髙橋:あとは、ぬるま湯につかったり、温かいミルクを飲んだりするのもいいと思います。
お腹が空いているときに甘いものを食べると血糖値が急激に上がって脂肪がつきやすくなってしまうので、急激に血糖値が上がらない食べ物をとるのもいいと思います。
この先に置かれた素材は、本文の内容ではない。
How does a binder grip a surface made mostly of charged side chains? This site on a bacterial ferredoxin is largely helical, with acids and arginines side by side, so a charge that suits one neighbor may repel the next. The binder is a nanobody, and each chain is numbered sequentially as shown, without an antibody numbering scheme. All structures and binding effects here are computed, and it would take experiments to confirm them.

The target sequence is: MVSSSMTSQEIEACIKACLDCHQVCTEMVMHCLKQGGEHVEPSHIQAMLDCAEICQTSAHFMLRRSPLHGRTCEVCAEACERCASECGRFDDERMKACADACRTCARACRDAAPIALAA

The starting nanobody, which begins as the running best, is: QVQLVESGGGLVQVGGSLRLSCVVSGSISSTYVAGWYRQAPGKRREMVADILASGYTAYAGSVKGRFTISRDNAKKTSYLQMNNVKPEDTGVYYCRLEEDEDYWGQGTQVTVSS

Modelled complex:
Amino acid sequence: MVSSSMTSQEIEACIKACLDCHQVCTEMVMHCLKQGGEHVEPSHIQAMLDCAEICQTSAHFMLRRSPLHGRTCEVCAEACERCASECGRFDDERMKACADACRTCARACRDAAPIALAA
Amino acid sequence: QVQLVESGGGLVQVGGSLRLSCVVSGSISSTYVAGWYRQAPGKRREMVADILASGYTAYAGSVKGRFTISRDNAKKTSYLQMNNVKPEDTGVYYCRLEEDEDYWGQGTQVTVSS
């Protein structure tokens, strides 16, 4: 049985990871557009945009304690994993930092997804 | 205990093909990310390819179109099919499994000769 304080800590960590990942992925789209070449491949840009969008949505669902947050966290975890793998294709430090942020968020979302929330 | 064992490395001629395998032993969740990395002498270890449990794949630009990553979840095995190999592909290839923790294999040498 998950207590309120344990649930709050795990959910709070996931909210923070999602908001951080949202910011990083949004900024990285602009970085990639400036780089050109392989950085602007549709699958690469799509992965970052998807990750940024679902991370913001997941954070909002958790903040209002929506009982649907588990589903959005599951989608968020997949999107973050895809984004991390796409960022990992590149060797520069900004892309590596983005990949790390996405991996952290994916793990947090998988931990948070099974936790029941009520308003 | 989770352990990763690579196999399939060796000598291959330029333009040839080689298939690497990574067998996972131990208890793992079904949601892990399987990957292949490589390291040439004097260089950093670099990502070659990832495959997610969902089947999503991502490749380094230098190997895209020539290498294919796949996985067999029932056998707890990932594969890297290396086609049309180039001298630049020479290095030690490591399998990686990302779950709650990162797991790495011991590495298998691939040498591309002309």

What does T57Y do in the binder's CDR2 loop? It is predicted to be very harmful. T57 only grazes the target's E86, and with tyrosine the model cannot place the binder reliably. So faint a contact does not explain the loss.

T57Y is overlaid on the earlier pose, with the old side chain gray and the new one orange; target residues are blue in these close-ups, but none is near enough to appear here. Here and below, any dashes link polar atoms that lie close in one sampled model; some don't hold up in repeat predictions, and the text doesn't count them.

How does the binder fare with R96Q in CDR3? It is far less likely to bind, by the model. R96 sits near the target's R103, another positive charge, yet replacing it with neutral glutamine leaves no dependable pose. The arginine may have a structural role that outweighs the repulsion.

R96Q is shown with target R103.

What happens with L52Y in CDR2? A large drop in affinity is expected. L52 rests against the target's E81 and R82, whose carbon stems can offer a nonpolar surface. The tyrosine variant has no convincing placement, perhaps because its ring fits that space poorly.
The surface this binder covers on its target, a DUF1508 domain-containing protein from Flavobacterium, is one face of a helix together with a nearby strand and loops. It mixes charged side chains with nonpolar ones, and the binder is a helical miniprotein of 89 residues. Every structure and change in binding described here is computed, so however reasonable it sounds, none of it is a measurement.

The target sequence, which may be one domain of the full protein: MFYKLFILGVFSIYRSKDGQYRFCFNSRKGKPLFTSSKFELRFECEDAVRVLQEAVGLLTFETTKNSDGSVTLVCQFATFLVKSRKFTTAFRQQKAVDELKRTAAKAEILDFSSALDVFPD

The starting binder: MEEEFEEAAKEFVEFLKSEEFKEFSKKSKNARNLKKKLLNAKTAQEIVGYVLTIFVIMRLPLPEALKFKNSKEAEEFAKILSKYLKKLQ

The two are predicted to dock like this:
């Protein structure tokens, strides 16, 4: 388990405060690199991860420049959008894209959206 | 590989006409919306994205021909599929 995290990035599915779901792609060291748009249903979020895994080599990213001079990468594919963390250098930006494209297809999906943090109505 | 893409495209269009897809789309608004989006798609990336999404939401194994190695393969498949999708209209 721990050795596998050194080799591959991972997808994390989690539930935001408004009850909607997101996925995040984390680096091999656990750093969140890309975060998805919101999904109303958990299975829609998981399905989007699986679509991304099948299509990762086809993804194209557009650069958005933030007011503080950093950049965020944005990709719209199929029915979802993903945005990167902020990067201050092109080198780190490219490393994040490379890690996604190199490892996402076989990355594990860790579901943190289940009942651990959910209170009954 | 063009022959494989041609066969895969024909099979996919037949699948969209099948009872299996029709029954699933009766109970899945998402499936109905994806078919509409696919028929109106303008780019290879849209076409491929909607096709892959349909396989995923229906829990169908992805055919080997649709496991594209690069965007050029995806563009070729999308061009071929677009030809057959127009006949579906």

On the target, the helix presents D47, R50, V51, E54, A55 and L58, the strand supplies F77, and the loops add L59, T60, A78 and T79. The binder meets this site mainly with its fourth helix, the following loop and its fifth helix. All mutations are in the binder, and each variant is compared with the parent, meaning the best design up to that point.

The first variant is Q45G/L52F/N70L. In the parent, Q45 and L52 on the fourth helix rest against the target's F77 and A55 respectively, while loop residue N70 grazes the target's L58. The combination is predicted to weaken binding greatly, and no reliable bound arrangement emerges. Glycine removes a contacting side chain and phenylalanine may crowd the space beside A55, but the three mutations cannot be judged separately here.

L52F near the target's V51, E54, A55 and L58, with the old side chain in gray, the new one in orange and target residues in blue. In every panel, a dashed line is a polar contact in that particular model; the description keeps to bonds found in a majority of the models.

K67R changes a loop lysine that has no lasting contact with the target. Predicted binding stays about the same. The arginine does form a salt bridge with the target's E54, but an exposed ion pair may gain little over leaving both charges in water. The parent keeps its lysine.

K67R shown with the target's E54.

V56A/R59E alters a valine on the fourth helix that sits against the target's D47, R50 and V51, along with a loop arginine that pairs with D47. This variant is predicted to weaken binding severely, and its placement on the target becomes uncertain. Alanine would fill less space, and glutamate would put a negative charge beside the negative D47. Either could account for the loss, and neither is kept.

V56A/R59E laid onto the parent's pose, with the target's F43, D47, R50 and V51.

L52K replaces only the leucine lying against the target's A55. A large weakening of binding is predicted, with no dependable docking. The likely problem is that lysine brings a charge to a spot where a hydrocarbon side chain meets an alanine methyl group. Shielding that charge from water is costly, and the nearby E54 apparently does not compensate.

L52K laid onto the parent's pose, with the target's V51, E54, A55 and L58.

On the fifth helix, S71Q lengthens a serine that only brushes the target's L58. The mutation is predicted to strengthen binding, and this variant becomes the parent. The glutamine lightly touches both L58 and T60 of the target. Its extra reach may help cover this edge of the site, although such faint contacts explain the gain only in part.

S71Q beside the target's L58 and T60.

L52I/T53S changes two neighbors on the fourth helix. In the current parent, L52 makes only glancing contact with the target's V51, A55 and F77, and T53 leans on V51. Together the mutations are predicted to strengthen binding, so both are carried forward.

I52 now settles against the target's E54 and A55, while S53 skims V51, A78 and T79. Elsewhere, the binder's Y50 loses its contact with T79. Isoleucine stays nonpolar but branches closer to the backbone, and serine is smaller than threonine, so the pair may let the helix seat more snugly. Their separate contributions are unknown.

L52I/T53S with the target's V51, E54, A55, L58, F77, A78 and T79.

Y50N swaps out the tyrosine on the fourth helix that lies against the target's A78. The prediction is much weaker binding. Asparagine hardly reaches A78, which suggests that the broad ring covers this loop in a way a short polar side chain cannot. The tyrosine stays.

私は寒天を作って冷蔵庫に常備しているのですが、作っておいた寒天とヨーグルトを混ぜてよく食べています。カサ増しすることで次の食事で血糖値が上がるのを防いでくれるのでおすすめですね。もし、甘さが欲しかったらフルーツと一緒に食べたり、ハチミツやきな粉をトッピングして食べたりしてもいいと思います。
——便秘を予防するための習慣は?
髙橋:やはり朝起きたときに何かを口に入れるのが大事だと思います。お通じって、起きてしばらく経ったり、慌しかったりすると交感神経が優位になって出にくくなるものなんです。なるべく朝は余裕をもって何か食べれば腸が活発になるので、お通じを朝の習慣にしてしまうのがいいと思います。
——朝食でおすすめの食品はありますか?
髙橋:もちろん、よく言われるバナナやヨーグルトでもいいですが、基本は好きなもので結構です。甘いものは血糖値が上がってしまうので、食物繊維を多く含んだものやGI値(グリセミック指数。食後の血糖値の上昇度合いを示す指標)が低いものがいいですね。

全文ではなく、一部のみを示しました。